• _EXERCISE MATERIAL_
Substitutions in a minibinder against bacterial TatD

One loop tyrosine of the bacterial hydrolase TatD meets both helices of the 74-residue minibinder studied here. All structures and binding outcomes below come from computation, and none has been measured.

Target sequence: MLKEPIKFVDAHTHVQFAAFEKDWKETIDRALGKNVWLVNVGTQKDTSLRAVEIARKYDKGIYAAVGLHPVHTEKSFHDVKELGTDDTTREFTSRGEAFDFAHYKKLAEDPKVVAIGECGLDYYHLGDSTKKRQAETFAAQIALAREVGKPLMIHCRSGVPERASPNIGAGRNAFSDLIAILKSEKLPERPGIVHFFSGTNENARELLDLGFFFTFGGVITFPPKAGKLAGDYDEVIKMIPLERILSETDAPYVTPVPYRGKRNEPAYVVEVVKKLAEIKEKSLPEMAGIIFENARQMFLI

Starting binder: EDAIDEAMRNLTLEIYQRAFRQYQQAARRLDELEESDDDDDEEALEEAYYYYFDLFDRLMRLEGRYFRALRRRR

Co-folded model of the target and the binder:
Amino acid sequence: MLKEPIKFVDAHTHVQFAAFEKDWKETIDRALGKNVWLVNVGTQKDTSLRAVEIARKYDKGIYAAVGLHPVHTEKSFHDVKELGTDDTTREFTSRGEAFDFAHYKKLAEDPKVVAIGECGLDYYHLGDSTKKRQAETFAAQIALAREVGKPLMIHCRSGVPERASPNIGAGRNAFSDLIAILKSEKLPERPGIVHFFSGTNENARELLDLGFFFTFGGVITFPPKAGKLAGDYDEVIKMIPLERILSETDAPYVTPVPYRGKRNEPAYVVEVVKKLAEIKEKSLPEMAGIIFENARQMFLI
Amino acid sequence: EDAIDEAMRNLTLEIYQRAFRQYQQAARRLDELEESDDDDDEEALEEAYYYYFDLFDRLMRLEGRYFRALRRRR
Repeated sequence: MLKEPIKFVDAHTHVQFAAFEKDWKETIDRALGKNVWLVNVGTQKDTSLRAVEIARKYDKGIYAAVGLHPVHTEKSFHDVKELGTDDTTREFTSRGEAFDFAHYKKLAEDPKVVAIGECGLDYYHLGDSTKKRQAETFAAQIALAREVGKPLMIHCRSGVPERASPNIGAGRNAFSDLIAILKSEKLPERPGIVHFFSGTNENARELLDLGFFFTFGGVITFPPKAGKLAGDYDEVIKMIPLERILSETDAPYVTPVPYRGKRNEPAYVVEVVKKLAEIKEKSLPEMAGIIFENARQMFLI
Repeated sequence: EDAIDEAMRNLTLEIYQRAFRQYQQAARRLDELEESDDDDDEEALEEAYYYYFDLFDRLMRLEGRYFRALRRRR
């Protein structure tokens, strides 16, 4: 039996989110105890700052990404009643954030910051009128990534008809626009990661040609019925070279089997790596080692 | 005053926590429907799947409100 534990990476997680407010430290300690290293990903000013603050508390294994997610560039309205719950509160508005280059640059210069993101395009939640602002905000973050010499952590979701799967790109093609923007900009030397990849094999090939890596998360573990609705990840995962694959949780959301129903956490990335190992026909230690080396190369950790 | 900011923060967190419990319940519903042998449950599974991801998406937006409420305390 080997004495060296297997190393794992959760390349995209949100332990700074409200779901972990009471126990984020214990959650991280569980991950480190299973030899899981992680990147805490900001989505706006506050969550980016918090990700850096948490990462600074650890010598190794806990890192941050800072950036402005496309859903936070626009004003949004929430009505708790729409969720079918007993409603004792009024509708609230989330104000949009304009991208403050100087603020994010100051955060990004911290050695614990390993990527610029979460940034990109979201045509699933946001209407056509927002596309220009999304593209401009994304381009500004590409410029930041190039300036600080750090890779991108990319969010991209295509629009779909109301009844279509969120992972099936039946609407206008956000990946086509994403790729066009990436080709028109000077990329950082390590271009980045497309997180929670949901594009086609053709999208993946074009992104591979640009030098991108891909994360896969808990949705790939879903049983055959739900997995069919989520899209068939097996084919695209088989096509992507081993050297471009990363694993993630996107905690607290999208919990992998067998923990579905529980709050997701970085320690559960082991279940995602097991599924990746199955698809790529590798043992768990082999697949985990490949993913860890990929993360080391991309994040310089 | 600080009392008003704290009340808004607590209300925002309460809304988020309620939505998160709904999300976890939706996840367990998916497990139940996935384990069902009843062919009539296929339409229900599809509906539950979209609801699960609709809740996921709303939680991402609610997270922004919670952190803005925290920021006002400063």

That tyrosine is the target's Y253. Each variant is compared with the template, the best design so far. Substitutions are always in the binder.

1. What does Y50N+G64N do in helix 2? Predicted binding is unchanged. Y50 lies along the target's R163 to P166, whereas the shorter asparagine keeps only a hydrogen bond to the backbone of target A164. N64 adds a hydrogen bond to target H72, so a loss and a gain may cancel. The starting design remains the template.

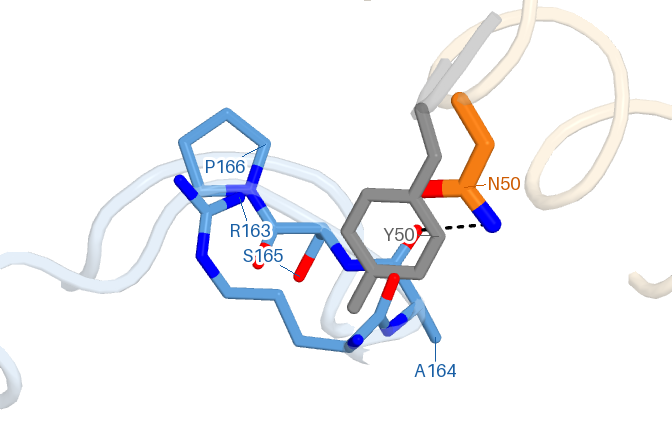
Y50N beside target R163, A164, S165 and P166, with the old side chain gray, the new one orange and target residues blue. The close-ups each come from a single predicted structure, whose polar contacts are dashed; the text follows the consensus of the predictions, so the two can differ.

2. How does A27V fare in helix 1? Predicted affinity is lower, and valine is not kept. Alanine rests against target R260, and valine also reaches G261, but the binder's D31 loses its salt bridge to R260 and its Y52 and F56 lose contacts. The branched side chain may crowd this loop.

• _EXERCISE DETAILS_
Every line above that holds the word "bacterial" needs to be copied.

• _WRITTEN SOLUTION_
Substitutions in a minibinder against bacterial TatD
One loop tyrosine of the bacterial hydrolase TatD meets both helices of the 74-residue minibinder studied here. All structures and binding outcomes below come from computation, and none has been measured.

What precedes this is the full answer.